------ MATERIAL TO PROCESS ------

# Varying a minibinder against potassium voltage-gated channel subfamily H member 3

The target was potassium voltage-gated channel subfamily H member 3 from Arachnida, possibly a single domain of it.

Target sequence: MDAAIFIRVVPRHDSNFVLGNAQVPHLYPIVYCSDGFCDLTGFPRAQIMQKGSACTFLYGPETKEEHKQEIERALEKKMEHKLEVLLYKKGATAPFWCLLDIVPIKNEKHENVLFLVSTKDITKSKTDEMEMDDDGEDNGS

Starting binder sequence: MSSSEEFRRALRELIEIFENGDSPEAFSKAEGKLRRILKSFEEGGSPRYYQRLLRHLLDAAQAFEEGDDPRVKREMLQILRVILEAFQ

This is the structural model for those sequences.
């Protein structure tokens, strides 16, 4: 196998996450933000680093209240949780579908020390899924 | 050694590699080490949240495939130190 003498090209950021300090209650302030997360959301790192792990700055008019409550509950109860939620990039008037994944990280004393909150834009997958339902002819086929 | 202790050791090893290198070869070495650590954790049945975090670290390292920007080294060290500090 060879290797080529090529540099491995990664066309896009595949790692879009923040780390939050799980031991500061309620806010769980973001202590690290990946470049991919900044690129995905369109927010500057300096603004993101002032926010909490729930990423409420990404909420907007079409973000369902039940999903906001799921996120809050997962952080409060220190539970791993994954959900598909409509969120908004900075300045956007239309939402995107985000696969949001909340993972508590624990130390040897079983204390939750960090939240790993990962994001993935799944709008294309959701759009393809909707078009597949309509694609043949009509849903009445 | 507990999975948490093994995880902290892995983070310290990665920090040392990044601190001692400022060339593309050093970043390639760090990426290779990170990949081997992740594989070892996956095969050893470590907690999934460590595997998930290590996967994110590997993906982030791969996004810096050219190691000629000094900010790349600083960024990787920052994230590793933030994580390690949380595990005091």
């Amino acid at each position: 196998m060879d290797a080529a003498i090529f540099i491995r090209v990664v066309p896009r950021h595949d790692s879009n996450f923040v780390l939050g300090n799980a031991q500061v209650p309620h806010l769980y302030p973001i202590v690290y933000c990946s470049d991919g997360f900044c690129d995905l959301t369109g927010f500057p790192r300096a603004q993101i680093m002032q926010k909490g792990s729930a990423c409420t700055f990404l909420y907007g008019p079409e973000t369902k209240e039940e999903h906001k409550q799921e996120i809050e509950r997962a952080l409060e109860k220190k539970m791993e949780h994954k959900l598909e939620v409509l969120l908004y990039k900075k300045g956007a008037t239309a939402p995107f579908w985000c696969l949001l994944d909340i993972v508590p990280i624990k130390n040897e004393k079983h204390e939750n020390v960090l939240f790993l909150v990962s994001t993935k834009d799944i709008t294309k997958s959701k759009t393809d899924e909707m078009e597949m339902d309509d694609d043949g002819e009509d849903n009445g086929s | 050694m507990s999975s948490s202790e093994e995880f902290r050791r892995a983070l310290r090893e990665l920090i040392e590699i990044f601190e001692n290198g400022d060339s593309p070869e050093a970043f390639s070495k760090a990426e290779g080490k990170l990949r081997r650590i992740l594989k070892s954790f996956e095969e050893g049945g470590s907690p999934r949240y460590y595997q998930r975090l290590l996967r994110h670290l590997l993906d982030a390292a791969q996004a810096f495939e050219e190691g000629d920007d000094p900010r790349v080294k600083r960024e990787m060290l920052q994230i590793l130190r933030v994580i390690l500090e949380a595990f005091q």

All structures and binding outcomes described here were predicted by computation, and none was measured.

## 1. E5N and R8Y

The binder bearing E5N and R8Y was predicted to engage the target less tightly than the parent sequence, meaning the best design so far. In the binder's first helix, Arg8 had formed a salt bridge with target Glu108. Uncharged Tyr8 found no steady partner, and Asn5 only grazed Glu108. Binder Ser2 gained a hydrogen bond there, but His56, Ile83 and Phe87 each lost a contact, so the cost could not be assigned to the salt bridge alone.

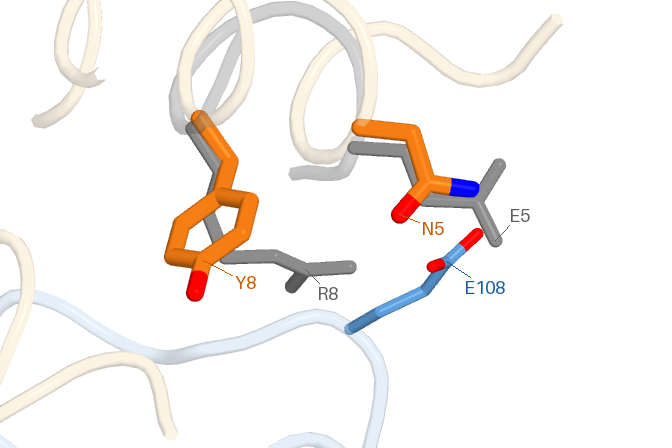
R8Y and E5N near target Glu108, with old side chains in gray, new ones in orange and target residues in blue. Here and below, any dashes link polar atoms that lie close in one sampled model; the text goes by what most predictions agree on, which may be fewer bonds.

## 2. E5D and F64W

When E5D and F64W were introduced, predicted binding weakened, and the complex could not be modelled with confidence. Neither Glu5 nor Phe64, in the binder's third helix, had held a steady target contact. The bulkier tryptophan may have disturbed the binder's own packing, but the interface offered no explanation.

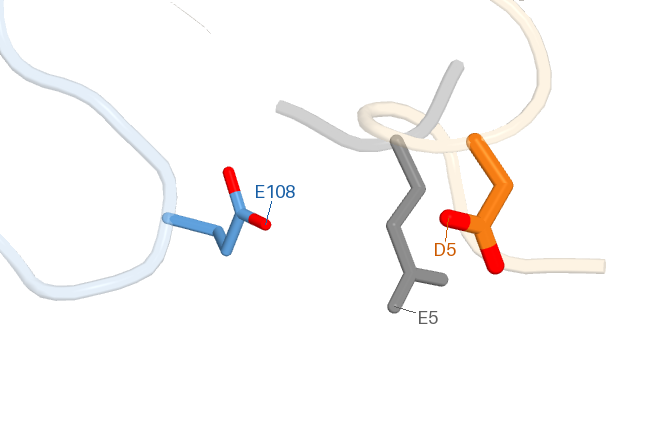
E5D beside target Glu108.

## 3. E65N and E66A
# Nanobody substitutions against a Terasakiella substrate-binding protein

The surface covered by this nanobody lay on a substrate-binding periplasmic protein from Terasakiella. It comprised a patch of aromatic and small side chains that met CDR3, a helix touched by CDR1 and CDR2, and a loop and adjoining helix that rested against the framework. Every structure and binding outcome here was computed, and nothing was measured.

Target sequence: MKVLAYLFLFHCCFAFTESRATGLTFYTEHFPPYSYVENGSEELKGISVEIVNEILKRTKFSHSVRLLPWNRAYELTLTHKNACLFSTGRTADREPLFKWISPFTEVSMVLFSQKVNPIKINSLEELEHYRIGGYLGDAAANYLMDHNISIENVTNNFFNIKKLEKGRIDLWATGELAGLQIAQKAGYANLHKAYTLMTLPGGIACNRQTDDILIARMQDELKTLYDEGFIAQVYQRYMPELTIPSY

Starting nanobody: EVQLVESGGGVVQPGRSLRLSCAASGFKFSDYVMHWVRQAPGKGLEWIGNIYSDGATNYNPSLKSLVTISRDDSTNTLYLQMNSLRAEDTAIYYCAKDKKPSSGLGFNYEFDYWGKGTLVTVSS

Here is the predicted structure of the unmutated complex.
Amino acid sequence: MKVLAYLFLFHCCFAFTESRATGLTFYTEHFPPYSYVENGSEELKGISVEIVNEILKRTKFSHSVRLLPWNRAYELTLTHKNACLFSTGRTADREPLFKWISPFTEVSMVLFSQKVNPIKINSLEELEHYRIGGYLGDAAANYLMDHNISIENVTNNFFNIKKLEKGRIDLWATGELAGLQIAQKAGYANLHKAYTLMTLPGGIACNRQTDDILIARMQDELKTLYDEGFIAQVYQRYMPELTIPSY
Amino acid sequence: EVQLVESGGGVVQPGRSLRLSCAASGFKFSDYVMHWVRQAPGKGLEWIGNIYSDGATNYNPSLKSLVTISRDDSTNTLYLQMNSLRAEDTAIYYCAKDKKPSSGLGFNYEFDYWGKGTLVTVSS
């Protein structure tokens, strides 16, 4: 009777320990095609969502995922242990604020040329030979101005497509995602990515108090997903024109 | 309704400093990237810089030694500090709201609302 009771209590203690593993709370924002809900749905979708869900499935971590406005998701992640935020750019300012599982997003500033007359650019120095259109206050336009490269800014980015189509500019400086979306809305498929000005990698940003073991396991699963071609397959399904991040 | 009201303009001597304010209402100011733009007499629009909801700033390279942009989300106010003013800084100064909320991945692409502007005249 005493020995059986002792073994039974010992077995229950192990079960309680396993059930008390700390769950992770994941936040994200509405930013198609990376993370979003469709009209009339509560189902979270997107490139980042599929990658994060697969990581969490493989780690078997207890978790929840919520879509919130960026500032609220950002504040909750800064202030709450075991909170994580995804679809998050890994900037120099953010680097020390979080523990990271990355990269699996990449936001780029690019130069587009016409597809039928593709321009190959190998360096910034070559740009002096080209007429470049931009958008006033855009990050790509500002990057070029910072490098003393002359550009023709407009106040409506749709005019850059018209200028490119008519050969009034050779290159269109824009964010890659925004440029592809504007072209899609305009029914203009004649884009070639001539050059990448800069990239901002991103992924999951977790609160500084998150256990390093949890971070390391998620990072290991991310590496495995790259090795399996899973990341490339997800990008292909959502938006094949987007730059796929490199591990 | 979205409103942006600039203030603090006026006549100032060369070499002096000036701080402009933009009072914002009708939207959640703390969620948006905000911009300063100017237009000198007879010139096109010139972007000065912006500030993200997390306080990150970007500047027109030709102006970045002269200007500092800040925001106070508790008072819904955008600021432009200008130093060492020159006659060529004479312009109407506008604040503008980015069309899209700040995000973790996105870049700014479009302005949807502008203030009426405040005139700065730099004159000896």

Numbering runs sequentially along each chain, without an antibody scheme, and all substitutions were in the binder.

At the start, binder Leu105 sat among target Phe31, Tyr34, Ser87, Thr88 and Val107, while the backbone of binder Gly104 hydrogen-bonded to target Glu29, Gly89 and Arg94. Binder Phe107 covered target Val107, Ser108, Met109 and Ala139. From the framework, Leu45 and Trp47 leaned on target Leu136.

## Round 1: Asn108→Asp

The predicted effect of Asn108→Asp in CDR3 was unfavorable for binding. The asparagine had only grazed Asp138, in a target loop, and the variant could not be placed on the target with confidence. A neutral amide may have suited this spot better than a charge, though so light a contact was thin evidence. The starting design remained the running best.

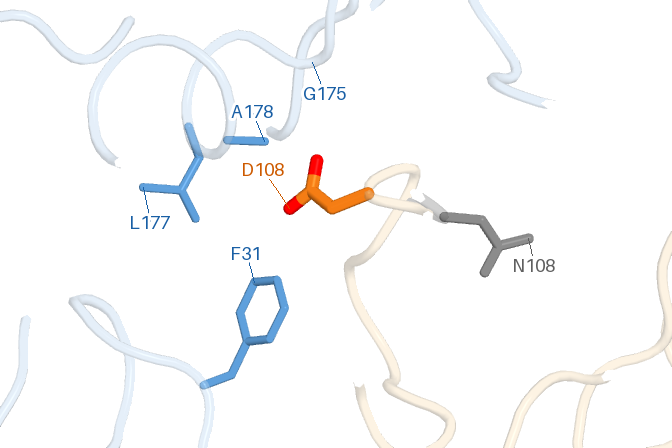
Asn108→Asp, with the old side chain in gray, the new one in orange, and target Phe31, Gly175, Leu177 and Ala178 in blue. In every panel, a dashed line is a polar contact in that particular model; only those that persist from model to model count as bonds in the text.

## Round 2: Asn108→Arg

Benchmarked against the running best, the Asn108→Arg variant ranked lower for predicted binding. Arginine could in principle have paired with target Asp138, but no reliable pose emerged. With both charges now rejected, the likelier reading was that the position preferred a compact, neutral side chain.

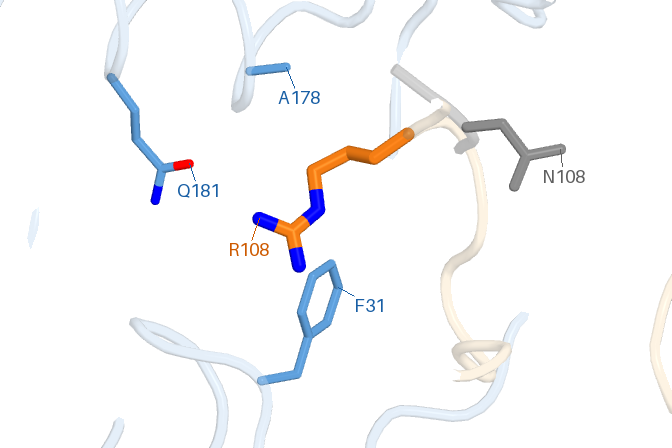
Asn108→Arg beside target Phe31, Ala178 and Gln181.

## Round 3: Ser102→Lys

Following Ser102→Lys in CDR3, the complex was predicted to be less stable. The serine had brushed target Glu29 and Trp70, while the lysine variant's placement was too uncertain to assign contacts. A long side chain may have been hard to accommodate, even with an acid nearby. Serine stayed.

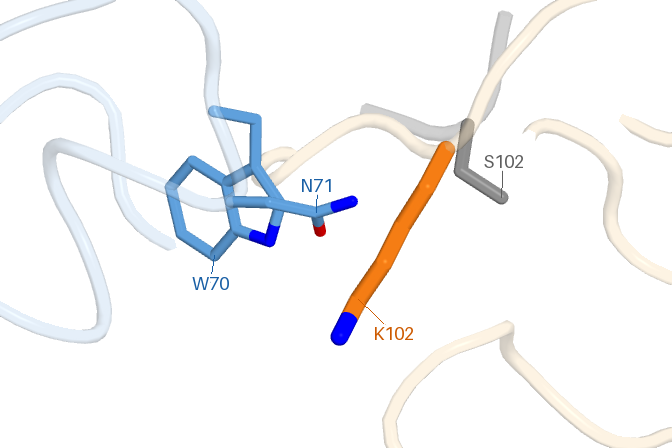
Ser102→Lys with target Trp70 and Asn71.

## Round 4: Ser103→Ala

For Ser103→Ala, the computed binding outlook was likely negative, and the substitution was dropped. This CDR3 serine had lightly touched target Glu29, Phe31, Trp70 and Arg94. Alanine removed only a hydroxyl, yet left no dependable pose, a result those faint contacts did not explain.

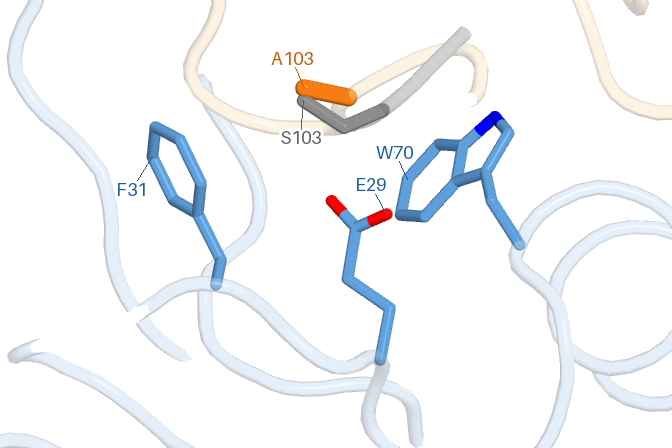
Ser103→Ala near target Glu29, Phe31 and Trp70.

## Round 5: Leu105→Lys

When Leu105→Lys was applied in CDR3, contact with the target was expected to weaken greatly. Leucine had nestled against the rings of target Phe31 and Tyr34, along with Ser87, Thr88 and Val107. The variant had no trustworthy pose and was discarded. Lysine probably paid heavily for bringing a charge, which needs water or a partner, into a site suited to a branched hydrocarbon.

------

▶ TO DO: Exact copies of the line containing "Ser103→Ala near target" and of every line after it through the end of the entries are all that should be output.

▶ REPLY:
Ser103→Ala near target Glu29, Phe31 and Trp70.

## Round 5: Leu105→Lys

When Leu105→Lys was applied in CDR3, contact with the target was expected to weaken greatly. Leucine had nestled against the rings of target Phe31 and Tyr34, along with Ser87, Thr88 and Val107. The variant had no trustworthy pose and was discarded. Lysine probably paid heavily for bringing a charge, which needs water or a partner, into a site suited to a branched hydrocarbon.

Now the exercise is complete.